Glendale first appeared as a census designated place in the 2010 U.S. census.

Historical population
| Census | Pop. | Note | %± |
| 2010 | 1,657 |  | — |
| 2020 | 1,681 |  | 1.4% |
U.S. Decennial Census

===Racial and ethnic composition===

Glendale CDP, Mississippi – Racial and ethnic composition Note: the US Census treats Hispanic/Latino as an ethnic category. This table excludes Latinos from the racial categories and assigns them to a separate category. Hispanics/Latinos may be of any race.
| Race / Ethnicity (NH = Non-Hispanic) | Pop 2010 | Pop 2020 | % 2010 | % 2020 |
|---|---|---|---|---|
| White alone (NH) | 656 | 538 | 39.59% | 32.00% |
| Black or African American alone (NH) | 941 | 1,013 | 56.79% | 60.26% |
| Native American or Alaska Native alone (NH) | 0 | 3 | 0.00% | 0.18% |
| Asian alone (NH) | 3 | 11 | 0.18% | 0.65% |
| Native Hawaiian or Pacific Islander alone (NH) | 0 | 1 | 0.00% | 0.06% |
| Other race alone (NH) | 1 | 0 | 0.06% | 0.00% |
| Mixed race or Multiracial (NH) | 11 | 60 | 0.66% | 3.57% |
| Hispanic or Latino (any race) | 45 | 55 | 2.72% | 3.27% |
| Total | 1,657 | 1,681 | 100.00% | 100.00% |

===2020 census===
As of the 2020 census, Glendale had a population of 1,681. The median age was 41.3 years. 23.7% of residents were under the age of 18 and 17.6% of residents were 65 years of age or older. For every 100 females there were 101.3 males, and for every 100 females age 18 and over there were 96.8 males age 18 and over.

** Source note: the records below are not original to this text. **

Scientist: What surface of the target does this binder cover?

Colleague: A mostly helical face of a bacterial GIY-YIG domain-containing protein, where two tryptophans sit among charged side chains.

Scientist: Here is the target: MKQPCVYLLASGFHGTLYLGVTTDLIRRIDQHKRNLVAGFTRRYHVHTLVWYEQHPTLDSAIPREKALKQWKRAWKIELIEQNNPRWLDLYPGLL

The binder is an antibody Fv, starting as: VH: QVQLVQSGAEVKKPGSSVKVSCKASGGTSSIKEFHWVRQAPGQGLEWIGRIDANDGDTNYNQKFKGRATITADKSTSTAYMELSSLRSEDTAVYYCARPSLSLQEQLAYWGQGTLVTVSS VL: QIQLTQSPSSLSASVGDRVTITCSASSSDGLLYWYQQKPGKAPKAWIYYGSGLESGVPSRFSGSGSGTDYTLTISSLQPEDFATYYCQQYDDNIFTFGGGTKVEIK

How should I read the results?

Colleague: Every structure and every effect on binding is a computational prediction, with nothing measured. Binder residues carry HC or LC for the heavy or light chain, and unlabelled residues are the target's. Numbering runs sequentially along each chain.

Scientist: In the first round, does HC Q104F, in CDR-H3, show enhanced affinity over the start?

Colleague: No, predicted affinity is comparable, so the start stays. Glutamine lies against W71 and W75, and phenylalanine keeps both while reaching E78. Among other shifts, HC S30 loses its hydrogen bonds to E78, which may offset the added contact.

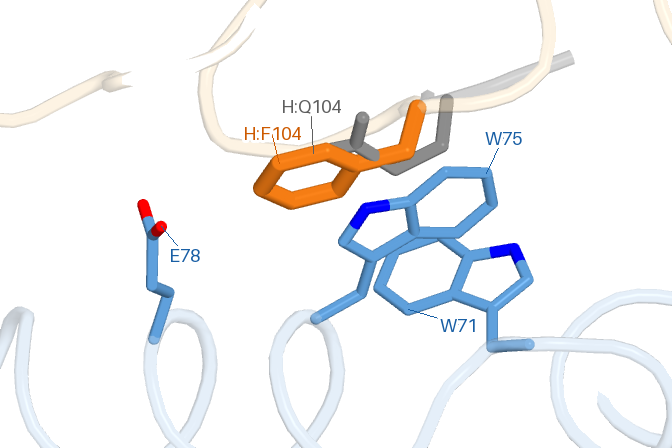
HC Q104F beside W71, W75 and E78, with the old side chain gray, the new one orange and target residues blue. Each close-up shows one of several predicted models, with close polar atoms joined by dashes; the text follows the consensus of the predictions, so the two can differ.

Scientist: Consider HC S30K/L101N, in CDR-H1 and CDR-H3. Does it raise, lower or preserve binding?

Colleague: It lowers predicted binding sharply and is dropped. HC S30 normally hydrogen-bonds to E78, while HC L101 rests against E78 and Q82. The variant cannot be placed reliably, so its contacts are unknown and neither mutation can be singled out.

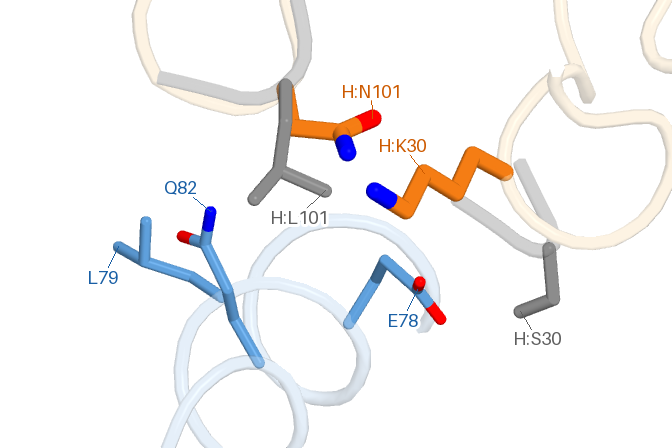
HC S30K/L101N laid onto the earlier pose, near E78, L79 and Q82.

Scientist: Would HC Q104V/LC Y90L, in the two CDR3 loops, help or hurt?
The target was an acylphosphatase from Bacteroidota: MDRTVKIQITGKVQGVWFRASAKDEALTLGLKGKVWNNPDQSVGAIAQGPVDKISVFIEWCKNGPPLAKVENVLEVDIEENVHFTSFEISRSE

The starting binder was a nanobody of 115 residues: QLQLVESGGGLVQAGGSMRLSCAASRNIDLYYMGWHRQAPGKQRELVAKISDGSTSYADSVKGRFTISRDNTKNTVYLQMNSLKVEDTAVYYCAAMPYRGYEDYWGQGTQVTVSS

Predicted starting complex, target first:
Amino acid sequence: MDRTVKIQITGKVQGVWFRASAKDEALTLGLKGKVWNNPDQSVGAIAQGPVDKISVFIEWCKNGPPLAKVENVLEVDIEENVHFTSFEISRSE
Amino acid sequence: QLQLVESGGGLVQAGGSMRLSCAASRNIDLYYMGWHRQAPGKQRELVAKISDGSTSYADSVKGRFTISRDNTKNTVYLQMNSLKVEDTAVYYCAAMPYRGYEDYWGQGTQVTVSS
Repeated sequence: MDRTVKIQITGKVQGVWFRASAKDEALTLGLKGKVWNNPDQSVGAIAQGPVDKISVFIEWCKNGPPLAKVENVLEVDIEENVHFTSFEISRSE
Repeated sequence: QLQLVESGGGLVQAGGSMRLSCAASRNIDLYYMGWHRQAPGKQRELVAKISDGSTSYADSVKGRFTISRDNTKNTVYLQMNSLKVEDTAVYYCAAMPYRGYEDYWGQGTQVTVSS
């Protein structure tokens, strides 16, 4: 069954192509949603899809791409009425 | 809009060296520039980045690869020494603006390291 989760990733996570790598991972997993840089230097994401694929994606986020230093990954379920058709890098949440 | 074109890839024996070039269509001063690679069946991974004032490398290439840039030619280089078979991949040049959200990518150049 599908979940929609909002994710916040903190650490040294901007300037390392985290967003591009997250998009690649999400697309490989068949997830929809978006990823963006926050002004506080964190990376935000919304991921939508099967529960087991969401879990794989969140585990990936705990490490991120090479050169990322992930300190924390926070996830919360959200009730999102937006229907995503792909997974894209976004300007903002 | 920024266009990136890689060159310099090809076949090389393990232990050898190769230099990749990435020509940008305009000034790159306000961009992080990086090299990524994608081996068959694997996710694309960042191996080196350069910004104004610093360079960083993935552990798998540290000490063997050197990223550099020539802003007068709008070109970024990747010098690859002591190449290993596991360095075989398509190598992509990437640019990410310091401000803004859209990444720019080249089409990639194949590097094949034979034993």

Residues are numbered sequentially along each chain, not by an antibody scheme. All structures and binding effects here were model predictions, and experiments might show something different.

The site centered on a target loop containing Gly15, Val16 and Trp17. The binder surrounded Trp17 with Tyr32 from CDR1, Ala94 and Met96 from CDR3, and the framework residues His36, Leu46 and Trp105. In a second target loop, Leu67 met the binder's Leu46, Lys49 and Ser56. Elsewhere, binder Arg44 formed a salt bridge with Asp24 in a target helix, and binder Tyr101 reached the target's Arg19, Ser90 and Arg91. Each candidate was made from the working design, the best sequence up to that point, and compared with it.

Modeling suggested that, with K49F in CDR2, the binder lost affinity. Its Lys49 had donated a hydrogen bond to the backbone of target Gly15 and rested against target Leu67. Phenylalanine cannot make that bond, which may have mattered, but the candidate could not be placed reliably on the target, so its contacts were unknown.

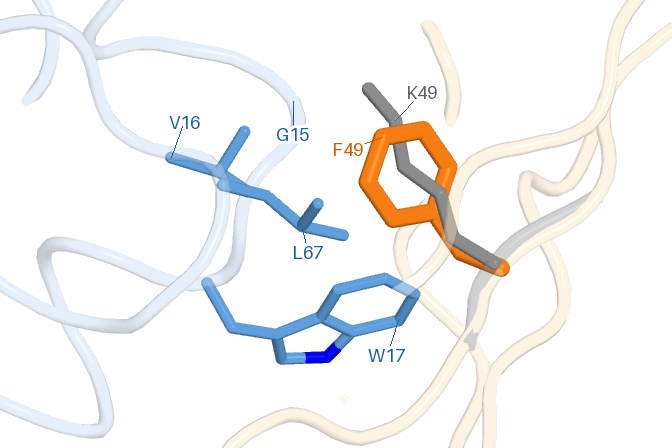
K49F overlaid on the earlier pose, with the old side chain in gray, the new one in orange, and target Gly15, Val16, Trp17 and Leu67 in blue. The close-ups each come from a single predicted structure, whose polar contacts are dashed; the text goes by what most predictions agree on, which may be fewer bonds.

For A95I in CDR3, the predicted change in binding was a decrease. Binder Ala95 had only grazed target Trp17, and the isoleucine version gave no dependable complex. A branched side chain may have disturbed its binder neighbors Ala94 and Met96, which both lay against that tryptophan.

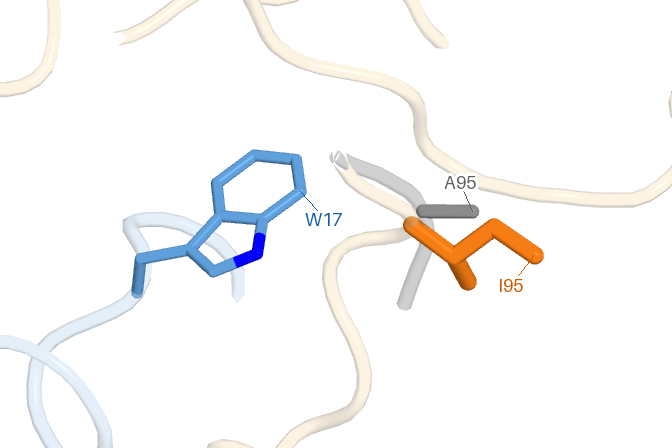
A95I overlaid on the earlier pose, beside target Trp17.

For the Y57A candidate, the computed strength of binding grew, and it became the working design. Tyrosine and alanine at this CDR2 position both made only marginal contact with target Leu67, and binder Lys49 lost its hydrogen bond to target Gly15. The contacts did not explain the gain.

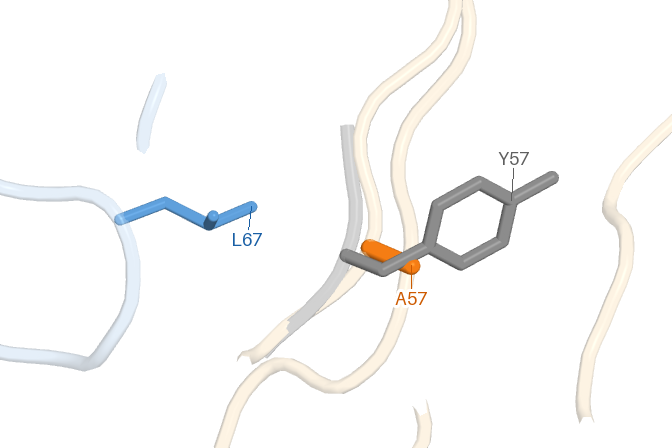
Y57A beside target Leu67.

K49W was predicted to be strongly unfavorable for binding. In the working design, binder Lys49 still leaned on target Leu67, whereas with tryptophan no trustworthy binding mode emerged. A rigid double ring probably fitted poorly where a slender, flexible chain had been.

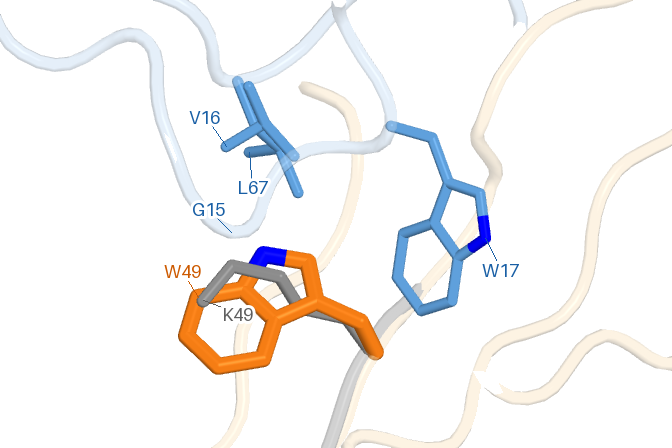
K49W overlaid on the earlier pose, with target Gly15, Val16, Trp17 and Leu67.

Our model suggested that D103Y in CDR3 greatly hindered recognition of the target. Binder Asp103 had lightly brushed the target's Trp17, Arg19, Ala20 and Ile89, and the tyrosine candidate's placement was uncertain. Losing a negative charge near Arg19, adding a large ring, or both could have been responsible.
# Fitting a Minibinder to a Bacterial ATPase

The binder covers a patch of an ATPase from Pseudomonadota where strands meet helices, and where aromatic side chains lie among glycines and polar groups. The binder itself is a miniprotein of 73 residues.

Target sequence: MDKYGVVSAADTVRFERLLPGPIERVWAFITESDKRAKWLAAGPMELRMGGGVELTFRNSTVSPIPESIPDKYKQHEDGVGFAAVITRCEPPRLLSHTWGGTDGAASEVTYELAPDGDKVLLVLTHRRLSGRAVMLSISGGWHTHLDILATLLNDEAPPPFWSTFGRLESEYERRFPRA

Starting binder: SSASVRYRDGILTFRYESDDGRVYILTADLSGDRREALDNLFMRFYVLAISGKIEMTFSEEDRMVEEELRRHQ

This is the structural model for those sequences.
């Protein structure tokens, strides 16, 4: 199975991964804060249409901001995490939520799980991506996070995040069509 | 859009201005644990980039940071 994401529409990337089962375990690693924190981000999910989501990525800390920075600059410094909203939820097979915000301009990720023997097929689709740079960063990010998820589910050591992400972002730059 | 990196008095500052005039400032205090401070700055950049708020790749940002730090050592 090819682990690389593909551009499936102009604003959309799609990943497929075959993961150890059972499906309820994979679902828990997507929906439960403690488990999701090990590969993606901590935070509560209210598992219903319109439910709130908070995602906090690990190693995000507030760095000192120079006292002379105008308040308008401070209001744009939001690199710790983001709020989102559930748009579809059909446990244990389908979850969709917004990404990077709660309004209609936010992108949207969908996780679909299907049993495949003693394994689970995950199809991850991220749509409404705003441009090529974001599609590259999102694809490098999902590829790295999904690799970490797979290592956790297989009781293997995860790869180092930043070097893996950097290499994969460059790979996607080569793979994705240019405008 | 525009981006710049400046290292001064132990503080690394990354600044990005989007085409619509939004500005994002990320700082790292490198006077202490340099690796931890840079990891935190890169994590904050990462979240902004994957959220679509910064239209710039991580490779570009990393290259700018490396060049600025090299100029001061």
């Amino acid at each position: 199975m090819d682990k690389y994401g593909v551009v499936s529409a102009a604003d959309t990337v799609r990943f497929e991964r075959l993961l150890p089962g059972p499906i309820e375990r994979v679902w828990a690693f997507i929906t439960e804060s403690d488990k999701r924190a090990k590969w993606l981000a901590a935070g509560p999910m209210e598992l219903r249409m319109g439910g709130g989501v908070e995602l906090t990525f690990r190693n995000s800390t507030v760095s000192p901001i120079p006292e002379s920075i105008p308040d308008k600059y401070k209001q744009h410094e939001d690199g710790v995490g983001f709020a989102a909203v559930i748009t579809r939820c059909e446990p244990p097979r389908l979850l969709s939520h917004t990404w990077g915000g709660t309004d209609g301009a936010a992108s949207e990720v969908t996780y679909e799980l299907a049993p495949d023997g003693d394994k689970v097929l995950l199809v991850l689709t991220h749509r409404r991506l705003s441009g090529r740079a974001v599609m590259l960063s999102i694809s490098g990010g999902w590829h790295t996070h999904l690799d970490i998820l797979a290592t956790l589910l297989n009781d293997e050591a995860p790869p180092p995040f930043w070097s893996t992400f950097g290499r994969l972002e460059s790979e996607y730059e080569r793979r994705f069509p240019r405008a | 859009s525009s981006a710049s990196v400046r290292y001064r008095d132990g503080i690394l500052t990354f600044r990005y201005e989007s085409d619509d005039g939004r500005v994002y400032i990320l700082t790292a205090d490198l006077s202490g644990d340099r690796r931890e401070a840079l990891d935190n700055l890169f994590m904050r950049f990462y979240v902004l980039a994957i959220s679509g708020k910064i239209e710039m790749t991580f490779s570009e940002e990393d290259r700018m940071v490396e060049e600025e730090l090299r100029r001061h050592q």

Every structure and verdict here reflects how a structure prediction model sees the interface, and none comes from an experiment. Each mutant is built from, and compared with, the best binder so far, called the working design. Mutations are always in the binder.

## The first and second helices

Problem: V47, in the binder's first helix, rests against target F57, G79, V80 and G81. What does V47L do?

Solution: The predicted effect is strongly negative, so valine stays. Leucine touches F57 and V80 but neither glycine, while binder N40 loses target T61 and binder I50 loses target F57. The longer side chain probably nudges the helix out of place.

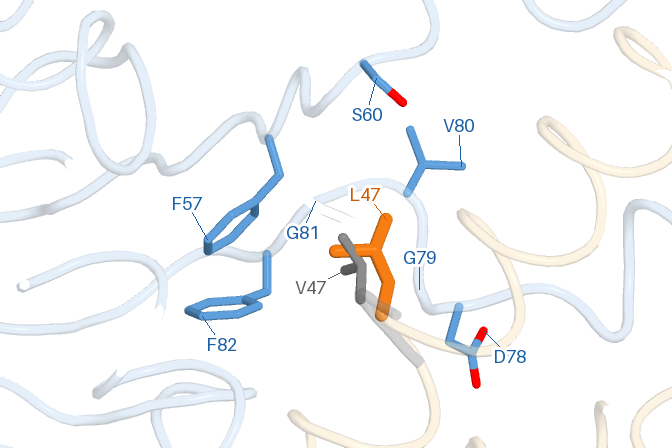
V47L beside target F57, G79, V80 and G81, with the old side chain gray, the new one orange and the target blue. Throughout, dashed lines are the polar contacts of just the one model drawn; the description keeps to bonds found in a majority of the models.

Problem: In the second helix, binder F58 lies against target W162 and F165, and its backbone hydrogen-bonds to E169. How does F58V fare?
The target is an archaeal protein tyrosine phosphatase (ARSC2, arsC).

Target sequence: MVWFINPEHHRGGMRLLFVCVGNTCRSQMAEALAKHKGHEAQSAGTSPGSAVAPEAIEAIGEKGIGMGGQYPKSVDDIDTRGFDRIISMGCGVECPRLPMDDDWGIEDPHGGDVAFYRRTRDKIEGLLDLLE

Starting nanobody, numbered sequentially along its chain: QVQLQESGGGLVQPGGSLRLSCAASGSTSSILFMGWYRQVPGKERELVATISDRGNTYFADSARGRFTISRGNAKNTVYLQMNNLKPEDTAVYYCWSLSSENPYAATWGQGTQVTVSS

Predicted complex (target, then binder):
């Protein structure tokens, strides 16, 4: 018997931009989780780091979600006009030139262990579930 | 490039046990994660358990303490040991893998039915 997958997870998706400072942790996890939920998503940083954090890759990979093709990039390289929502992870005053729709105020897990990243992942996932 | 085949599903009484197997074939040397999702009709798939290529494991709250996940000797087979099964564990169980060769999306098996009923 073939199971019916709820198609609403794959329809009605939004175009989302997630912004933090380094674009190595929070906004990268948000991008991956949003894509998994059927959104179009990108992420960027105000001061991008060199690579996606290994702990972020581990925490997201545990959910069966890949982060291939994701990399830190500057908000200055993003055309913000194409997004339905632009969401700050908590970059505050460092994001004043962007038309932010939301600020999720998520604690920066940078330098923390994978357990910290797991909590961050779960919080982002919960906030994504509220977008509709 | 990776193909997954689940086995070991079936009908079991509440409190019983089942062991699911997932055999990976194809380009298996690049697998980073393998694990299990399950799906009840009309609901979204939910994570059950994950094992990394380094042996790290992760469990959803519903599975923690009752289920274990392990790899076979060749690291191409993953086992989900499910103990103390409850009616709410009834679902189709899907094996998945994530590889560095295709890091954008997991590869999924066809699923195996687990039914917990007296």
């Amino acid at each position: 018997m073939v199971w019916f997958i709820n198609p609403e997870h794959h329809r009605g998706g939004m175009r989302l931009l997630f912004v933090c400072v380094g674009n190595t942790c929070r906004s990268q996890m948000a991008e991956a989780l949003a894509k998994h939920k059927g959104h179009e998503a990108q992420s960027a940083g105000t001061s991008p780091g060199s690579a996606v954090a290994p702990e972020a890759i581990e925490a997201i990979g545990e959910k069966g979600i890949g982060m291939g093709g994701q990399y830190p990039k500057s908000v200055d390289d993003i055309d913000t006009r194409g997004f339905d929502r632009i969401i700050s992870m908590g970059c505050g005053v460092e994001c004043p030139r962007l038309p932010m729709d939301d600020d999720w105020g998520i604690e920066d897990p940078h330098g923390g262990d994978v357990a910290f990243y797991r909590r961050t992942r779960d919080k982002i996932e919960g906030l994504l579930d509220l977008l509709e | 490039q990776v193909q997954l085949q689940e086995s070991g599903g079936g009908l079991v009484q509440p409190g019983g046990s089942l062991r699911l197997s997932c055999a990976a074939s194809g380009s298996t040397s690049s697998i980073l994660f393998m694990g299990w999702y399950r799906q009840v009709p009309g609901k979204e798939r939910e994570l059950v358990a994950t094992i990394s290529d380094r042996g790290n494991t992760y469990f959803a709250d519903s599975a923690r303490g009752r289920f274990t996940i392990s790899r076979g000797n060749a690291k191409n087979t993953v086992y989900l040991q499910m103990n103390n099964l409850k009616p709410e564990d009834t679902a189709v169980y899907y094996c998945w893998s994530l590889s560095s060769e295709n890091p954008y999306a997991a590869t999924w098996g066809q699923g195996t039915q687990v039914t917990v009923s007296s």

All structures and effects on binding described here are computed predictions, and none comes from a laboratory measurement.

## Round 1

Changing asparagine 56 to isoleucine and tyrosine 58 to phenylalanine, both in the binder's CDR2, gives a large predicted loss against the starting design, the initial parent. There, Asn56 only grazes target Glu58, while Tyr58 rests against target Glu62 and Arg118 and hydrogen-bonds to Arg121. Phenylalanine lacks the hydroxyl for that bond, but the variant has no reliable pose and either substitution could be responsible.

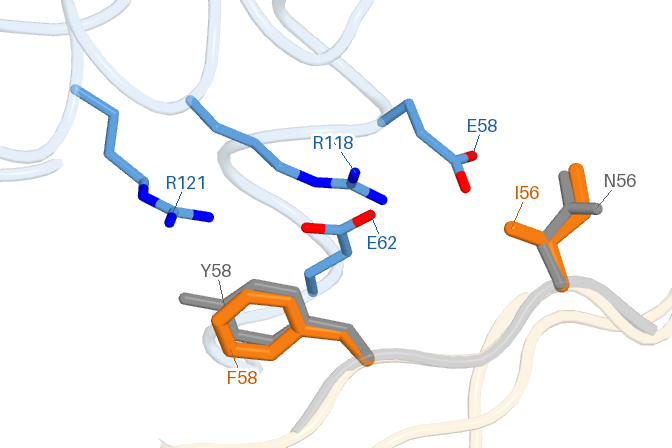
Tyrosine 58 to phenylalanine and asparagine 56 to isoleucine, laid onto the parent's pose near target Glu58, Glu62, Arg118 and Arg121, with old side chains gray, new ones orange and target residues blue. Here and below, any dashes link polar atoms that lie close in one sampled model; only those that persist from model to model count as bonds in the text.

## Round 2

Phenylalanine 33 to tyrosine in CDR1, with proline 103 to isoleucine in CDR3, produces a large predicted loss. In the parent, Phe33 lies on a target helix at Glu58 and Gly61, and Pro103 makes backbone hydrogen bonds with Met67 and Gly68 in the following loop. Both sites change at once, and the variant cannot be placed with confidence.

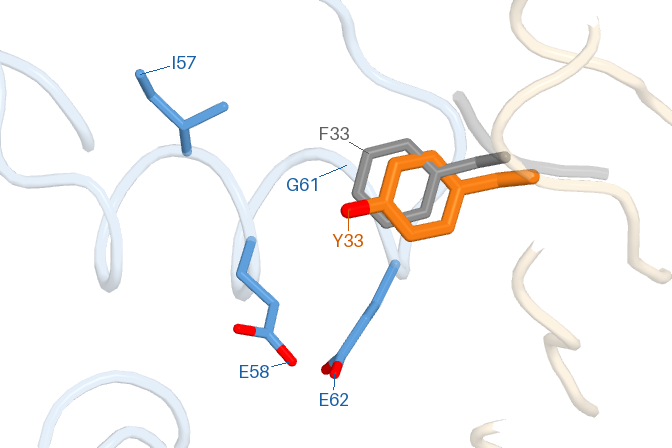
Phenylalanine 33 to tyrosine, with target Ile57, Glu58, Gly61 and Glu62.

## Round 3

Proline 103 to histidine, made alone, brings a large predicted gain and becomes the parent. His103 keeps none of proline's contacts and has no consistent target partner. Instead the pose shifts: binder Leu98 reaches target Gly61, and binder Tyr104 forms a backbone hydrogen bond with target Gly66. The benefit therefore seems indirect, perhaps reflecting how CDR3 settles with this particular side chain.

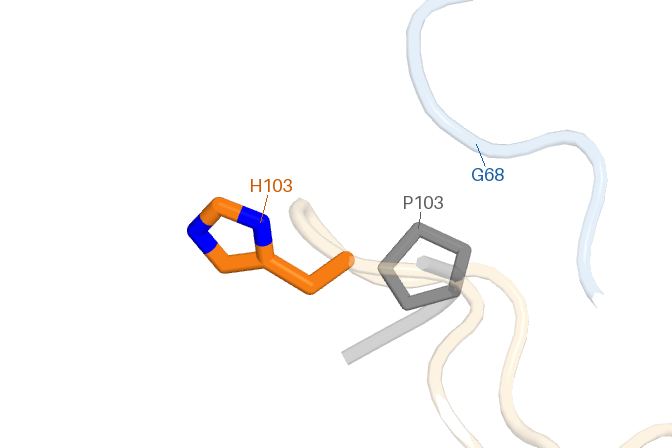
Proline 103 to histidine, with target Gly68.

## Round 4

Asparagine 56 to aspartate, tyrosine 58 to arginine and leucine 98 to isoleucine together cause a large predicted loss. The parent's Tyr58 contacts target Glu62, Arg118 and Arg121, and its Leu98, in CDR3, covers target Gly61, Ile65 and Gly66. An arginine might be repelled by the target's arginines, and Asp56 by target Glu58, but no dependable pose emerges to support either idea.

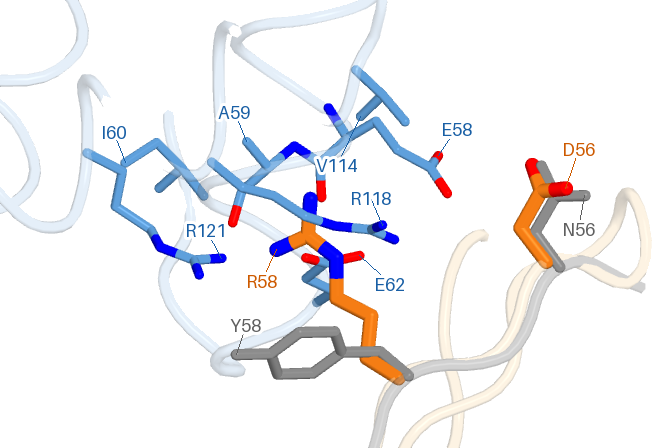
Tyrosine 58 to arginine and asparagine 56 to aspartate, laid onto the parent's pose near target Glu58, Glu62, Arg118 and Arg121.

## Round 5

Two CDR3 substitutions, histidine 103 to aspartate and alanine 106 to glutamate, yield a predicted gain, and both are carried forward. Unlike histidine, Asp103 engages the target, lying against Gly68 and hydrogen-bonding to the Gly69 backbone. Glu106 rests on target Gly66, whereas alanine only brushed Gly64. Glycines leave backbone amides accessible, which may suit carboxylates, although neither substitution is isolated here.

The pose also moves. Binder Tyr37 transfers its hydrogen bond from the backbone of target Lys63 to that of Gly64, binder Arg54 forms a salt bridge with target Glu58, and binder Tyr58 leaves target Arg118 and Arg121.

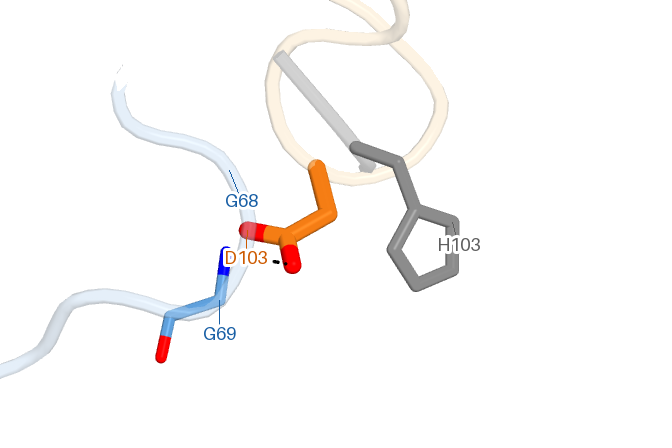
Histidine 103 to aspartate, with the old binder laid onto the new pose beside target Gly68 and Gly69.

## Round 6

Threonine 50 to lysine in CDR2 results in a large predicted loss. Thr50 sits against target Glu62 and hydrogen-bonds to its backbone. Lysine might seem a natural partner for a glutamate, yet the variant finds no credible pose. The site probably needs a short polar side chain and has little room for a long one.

96.3% of residents lived in urban areas, while 3.7% lived in rural areas.

There were 629 households in Glendale, including 450 families. Of the households, 34.7% had children under the age of 18 living in them. Of all households, 39.7% were married-couple households, 20.2% were households with a male householder and no spouse or partner present, and 34.2% were households with a female householder and no spouse or partner present. About 26.4% of all households were made up of individuals and 12.9% had someone living alone who was 65 years of age or older.

There were 671 housing units, of which 6.3% were vacant. The homeowner vacancy rate was 0.0% and the rental vacancy rate was 9.5%.